Goal of the exercise> Write out every line from the listing below where the string "than" is found.

Input data>
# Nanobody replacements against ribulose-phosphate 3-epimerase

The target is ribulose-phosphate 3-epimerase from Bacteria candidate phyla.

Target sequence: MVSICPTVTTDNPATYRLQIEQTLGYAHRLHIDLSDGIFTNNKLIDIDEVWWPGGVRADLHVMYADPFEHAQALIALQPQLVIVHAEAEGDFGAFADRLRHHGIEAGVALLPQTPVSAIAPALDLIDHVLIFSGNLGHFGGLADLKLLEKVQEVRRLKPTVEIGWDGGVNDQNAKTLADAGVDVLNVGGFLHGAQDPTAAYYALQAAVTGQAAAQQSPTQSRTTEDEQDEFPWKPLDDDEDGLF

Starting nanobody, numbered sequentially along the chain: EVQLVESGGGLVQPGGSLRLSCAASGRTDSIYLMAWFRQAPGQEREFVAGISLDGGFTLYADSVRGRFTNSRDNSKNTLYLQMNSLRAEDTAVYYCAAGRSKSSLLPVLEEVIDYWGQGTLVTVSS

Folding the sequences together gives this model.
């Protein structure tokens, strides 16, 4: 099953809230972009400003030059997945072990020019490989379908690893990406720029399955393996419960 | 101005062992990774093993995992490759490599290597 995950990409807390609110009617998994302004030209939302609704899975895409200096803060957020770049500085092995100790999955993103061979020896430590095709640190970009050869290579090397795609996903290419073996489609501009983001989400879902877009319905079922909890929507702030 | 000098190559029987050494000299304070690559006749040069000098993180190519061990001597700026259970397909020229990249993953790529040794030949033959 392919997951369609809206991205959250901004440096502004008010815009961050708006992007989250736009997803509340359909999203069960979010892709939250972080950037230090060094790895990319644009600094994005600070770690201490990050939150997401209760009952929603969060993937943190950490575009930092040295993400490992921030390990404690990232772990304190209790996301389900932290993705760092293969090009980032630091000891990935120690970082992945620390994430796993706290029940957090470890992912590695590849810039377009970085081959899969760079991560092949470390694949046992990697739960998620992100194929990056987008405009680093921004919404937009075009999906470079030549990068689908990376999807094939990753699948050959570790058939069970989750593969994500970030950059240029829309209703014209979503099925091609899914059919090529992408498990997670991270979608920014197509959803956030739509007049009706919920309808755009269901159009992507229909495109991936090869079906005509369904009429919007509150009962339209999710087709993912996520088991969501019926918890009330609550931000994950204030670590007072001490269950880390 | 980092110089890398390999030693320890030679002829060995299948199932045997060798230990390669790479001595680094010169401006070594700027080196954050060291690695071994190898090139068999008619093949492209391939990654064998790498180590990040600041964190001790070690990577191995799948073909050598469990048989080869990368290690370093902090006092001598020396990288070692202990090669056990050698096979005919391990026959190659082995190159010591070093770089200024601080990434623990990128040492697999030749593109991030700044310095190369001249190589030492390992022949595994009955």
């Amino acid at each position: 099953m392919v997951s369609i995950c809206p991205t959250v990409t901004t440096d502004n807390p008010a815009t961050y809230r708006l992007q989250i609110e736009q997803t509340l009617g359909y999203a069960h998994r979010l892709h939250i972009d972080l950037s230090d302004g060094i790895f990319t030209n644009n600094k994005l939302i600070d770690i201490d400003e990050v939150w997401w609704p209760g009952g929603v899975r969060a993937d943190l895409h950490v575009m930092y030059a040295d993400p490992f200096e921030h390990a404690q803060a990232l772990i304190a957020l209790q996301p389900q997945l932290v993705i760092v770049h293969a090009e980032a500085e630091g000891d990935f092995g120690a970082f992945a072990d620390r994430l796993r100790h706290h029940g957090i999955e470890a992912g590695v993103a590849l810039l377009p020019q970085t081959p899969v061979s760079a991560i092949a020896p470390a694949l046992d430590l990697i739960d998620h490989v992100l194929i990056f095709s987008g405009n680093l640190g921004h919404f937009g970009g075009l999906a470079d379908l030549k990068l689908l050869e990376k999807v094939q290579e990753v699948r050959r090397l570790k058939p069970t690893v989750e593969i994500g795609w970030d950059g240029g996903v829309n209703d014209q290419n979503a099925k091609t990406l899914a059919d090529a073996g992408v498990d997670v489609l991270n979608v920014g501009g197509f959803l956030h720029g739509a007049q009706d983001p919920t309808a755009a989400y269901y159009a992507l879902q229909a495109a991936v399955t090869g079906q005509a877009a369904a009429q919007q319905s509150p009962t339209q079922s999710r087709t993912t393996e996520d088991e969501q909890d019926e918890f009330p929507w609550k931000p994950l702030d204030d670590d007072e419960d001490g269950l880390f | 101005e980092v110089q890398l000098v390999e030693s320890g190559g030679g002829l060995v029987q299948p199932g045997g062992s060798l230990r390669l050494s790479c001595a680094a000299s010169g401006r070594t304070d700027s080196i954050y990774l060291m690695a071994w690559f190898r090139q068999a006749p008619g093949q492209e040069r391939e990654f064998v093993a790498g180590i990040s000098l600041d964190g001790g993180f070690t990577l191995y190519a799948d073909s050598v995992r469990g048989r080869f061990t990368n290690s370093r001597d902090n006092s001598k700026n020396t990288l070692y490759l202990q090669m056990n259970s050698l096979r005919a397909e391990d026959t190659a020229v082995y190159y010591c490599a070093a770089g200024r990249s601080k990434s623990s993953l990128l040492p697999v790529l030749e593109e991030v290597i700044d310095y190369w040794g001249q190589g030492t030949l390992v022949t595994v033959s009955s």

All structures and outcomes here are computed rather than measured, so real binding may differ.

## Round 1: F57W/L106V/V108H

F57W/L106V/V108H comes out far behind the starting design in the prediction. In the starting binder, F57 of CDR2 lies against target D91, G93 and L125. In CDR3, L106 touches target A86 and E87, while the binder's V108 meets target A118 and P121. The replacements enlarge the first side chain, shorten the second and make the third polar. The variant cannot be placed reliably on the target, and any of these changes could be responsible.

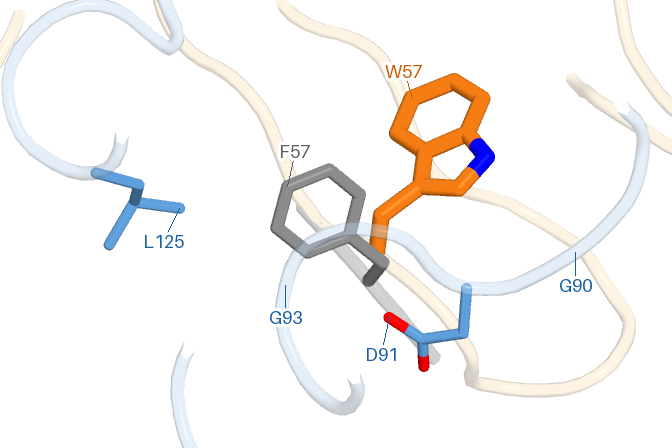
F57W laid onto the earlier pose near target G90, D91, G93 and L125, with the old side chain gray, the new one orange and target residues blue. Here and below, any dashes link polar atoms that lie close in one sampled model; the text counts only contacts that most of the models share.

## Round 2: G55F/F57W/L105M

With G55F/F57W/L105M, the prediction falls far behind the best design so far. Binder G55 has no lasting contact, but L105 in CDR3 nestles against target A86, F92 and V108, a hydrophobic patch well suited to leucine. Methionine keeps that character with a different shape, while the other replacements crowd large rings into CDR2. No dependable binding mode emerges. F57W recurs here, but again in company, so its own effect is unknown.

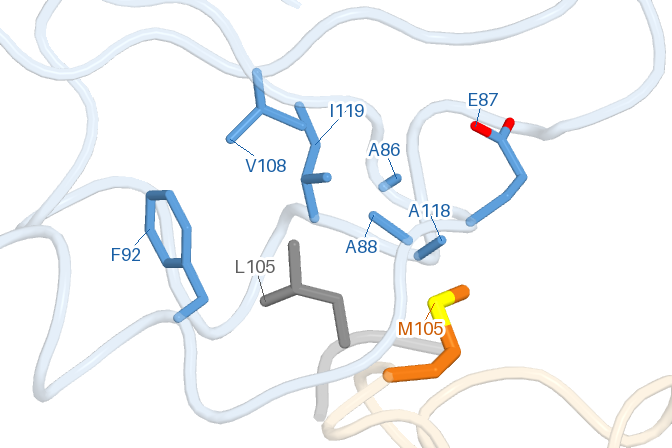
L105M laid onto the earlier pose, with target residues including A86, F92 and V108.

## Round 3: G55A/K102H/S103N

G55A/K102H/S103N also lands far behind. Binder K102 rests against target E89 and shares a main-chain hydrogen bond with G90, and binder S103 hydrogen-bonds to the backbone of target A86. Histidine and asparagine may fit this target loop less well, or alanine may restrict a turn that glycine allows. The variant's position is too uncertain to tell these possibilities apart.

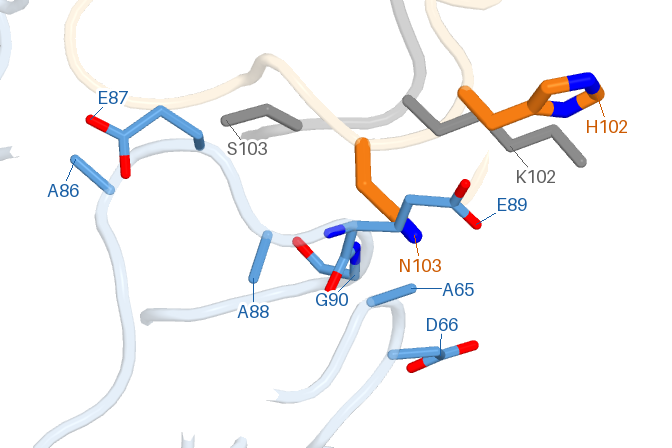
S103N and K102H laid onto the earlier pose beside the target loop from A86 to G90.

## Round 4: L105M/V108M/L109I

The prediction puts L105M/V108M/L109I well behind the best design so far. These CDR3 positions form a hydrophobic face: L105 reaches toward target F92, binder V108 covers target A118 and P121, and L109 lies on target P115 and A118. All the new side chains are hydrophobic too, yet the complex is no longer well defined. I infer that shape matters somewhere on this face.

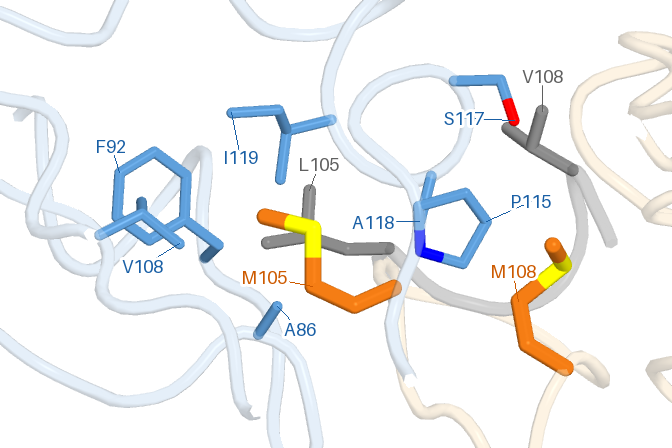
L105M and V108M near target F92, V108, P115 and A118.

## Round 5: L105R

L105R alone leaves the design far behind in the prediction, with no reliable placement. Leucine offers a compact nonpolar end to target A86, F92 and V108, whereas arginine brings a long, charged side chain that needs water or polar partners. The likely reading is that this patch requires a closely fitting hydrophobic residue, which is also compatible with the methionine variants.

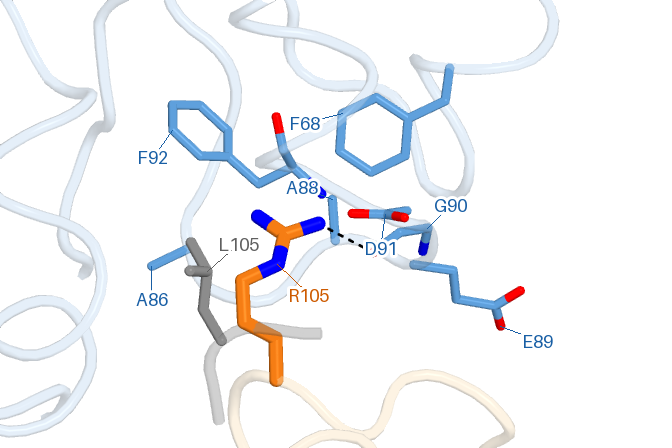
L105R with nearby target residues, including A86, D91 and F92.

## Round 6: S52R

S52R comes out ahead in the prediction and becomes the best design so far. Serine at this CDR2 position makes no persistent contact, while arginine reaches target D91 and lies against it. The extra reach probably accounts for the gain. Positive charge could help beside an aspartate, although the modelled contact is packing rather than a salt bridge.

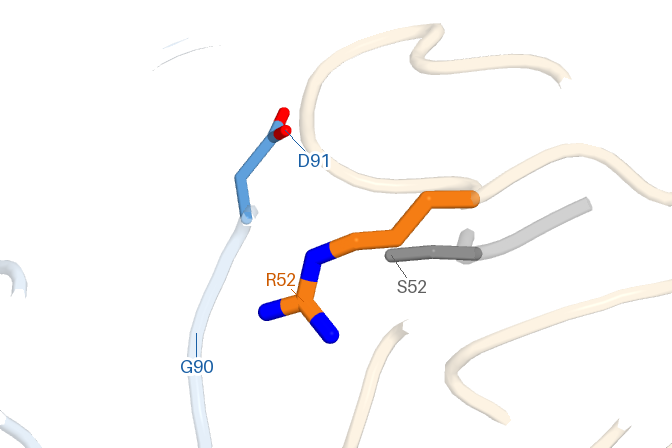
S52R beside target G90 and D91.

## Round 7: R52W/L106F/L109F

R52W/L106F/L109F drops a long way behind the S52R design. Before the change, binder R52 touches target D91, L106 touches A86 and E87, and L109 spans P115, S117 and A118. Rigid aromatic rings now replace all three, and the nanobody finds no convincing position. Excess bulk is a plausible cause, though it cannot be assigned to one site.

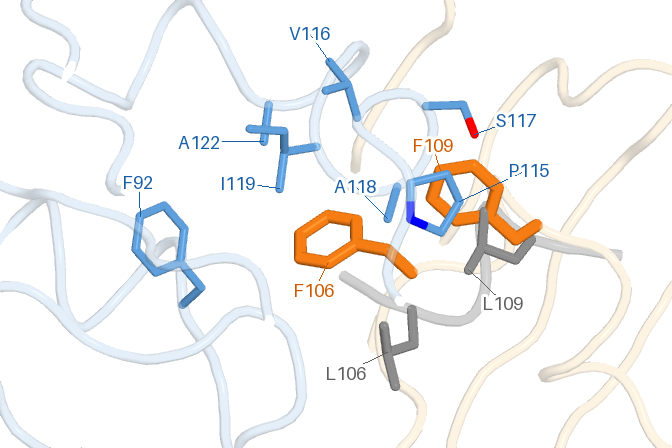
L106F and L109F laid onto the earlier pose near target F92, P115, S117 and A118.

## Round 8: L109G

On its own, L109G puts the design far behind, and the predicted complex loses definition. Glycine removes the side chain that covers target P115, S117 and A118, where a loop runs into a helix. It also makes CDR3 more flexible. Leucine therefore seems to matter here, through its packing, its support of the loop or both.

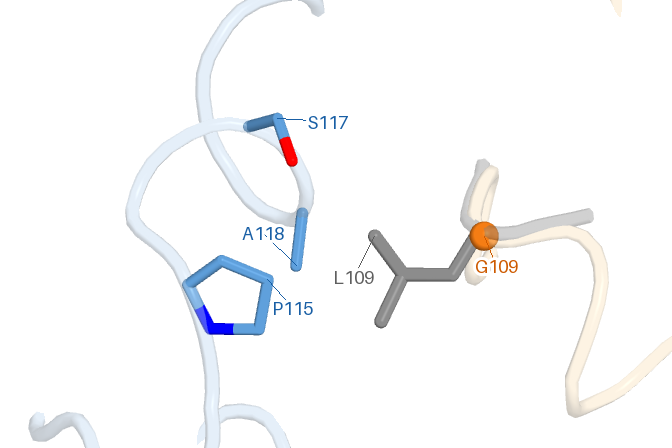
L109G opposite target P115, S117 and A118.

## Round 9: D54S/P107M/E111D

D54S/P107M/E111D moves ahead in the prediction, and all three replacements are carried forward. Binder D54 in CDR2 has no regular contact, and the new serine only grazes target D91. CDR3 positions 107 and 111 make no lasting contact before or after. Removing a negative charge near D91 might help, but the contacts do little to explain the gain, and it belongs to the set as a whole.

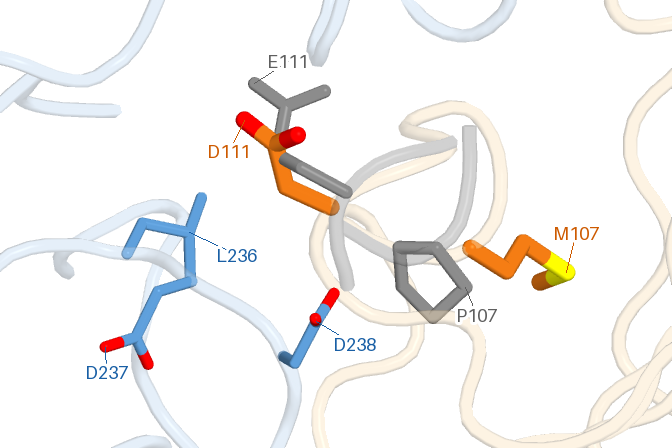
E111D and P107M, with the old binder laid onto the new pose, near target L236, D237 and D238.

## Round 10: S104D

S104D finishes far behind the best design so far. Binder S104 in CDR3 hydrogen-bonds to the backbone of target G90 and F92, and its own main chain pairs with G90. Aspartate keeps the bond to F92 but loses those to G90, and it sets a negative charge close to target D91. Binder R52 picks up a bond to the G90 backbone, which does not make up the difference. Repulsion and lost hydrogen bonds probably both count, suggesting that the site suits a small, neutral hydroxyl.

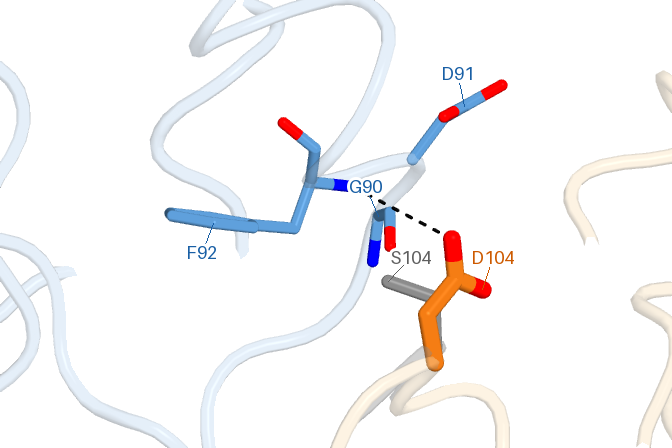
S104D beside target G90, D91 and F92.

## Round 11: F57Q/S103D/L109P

Response below>
All structures and outcomes here are computed rather than measured, so real binding may differ.
S52R comes out ahead in the prediction and becomes the best design so far. Serine at this CDR2 position makes no persistent contact, while arginine reaches target D91 and lies against it. The extra reach probably accounts for the gain. Positive charge could help beside an aspartate, although the modelled contact is packing rather than a salt bridge.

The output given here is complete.